Exercise requirements: Which lines in the listing below contain the word "complex"? Copy each one.

Source information:

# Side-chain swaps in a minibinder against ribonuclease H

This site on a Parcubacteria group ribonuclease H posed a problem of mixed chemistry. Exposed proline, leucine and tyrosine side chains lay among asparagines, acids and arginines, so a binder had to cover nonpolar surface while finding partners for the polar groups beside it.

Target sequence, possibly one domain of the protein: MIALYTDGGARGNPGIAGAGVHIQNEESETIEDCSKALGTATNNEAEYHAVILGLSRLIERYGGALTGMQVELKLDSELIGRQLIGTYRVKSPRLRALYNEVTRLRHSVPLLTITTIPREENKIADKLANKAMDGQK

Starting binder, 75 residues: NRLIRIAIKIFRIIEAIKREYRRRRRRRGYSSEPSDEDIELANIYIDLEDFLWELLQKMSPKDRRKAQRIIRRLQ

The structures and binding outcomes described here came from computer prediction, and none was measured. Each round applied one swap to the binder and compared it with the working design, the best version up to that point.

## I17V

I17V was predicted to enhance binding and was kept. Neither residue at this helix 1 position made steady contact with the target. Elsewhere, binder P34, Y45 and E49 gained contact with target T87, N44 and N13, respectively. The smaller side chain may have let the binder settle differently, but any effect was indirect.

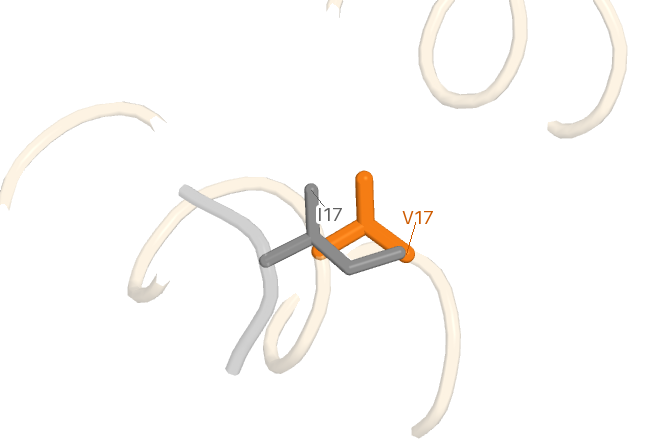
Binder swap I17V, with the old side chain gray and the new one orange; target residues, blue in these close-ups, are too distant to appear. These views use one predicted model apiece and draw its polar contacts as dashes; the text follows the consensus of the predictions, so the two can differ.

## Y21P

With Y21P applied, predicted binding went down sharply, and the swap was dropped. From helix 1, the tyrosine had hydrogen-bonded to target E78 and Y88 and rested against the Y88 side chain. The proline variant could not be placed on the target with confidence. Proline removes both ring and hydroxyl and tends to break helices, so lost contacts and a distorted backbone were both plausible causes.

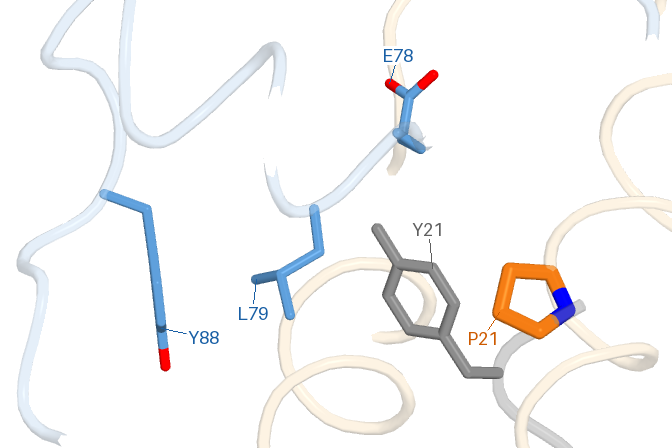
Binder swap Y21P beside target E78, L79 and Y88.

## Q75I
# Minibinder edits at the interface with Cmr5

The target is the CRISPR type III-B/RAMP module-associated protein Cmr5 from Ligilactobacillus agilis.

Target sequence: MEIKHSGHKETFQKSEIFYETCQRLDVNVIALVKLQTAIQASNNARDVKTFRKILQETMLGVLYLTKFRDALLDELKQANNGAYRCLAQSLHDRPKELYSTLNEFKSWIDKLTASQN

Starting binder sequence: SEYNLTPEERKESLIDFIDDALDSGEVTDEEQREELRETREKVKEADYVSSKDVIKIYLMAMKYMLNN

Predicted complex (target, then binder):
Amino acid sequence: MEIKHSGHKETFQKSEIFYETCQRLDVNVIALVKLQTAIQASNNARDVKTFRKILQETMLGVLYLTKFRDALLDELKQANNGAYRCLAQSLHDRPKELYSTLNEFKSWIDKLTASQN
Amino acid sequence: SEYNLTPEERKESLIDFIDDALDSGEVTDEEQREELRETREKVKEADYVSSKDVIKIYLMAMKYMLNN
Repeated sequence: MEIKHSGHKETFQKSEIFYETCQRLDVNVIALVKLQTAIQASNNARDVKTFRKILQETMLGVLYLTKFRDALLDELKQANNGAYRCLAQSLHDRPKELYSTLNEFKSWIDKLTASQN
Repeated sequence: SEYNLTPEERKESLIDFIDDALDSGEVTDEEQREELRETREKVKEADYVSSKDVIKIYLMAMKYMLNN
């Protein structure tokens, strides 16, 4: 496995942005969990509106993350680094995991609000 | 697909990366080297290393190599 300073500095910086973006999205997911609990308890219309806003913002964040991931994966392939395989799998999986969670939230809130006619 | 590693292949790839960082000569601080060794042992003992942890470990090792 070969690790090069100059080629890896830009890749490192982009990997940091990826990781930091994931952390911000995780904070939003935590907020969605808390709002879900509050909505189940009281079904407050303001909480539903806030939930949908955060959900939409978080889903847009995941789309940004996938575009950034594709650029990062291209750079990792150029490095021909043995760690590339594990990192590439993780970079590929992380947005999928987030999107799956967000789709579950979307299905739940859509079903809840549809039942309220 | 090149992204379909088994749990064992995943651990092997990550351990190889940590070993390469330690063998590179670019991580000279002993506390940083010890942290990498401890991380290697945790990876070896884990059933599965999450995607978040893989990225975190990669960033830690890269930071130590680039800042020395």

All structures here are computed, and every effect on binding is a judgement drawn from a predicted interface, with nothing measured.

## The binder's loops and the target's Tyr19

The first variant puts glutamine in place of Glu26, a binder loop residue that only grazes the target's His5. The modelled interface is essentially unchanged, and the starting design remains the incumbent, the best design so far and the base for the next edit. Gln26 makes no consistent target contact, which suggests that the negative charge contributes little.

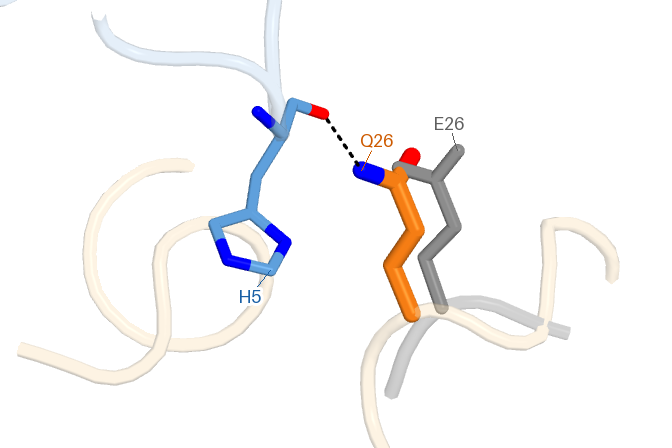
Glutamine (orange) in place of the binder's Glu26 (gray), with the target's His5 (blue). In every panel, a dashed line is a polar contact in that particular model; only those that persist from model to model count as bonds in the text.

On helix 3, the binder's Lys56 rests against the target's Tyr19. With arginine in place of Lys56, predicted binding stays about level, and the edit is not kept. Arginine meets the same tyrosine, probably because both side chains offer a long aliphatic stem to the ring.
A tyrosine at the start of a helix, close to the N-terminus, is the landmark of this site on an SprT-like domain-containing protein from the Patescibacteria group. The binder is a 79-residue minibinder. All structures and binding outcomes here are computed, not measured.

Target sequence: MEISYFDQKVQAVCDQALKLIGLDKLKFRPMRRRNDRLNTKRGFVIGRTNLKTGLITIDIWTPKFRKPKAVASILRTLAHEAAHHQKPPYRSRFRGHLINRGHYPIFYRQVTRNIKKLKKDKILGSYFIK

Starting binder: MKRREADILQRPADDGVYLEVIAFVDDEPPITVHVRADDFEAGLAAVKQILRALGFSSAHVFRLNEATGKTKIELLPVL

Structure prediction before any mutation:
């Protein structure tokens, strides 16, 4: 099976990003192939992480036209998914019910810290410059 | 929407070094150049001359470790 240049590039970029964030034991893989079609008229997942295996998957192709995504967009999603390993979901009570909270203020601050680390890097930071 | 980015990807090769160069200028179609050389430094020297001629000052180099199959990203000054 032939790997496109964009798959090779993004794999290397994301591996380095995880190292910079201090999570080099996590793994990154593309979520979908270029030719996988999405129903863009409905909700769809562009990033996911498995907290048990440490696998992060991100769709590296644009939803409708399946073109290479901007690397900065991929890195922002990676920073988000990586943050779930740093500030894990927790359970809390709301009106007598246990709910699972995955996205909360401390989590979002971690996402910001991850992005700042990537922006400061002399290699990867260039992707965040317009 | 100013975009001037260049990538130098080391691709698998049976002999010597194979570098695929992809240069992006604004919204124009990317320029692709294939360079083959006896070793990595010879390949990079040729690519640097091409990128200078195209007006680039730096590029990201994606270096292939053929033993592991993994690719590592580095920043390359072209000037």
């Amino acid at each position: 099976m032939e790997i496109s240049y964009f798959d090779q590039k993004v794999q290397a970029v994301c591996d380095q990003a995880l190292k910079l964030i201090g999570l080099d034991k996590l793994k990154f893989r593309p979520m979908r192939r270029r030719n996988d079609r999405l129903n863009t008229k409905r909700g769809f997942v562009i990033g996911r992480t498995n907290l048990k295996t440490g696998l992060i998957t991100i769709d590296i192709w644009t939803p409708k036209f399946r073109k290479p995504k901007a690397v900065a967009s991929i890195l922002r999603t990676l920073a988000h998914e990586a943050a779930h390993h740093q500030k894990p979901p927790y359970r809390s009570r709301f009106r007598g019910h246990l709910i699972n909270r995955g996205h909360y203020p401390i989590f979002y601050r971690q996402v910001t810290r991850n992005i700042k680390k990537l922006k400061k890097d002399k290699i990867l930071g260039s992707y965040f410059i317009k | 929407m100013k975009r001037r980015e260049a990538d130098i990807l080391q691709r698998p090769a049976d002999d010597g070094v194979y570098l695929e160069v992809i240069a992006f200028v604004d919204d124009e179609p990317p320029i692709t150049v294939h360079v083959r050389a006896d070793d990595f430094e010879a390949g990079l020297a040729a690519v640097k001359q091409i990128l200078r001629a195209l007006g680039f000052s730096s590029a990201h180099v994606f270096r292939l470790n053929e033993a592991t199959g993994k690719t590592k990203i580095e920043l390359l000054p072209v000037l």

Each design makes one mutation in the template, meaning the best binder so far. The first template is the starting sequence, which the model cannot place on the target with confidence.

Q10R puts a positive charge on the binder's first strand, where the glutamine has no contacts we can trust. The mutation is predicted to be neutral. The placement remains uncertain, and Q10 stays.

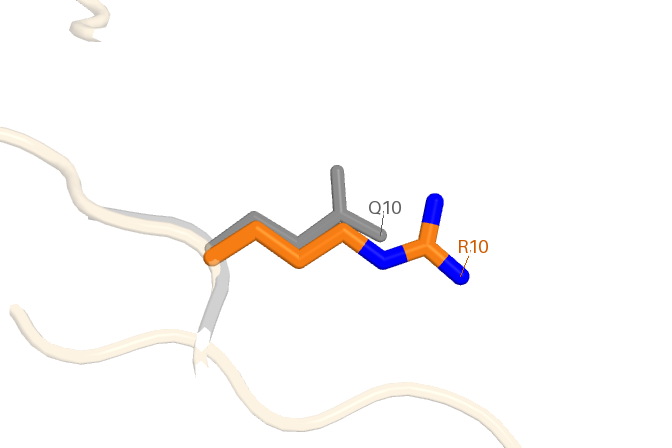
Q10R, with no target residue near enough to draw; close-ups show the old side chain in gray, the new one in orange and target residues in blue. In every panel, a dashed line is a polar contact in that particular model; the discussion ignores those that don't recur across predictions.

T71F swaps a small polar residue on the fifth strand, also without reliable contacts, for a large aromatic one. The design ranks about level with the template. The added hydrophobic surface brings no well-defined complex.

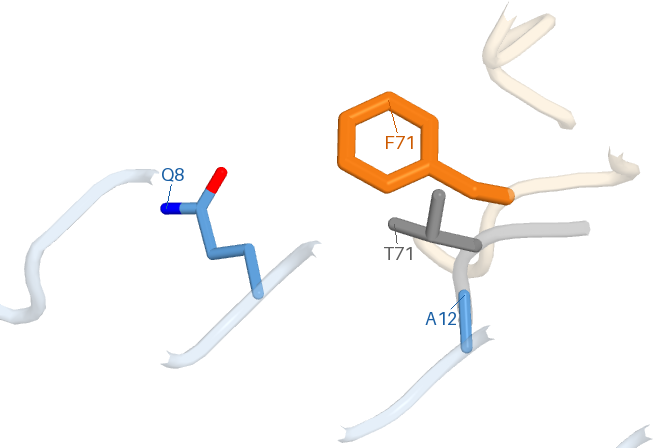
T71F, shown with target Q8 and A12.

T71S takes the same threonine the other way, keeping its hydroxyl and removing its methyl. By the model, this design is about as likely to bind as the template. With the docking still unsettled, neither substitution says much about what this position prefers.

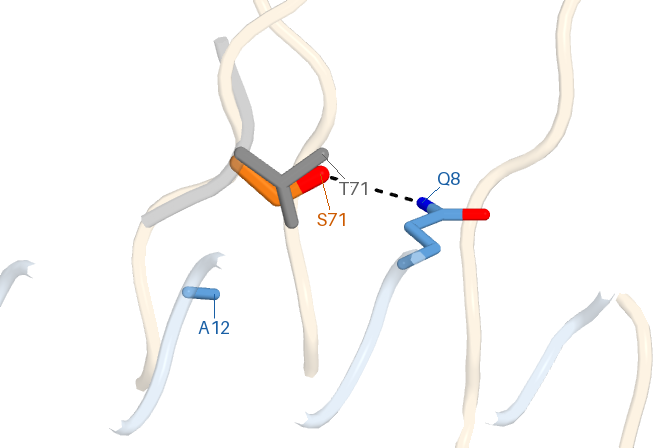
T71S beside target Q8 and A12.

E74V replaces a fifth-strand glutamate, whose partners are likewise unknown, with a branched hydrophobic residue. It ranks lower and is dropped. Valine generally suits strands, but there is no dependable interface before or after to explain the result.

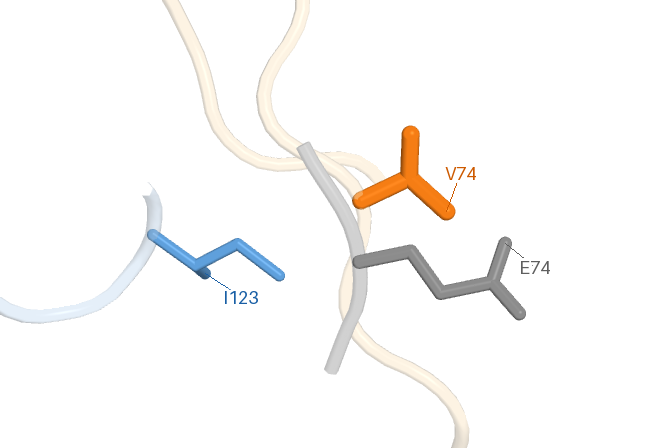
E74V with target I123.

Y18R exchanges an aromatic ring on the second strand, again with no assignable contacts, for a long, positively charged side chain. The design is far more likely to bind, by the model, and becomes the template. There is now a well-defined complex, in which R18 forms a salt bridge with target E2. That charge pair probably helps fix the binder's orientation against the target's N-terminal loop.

Output:
Predicted complex (target, then binder):
T71F swaps a small polar residue on the fifth strand, also without reliable contacts, for a large aromatic one. The design ranks about level with the template. The added hydrophobic surface brings no well-defined complex.
Y18R exchanges an aromatic ring on the second strand, again with no assignable contacts, for a long, positively charged side chain. The design is far more likely to bind, by the model, and becomes the template. There is now a well-defined complex, in which R18 forms a salt bridge with target E2. That charge pair probably helps fix the binder's orientation against the target's N-terminal loop.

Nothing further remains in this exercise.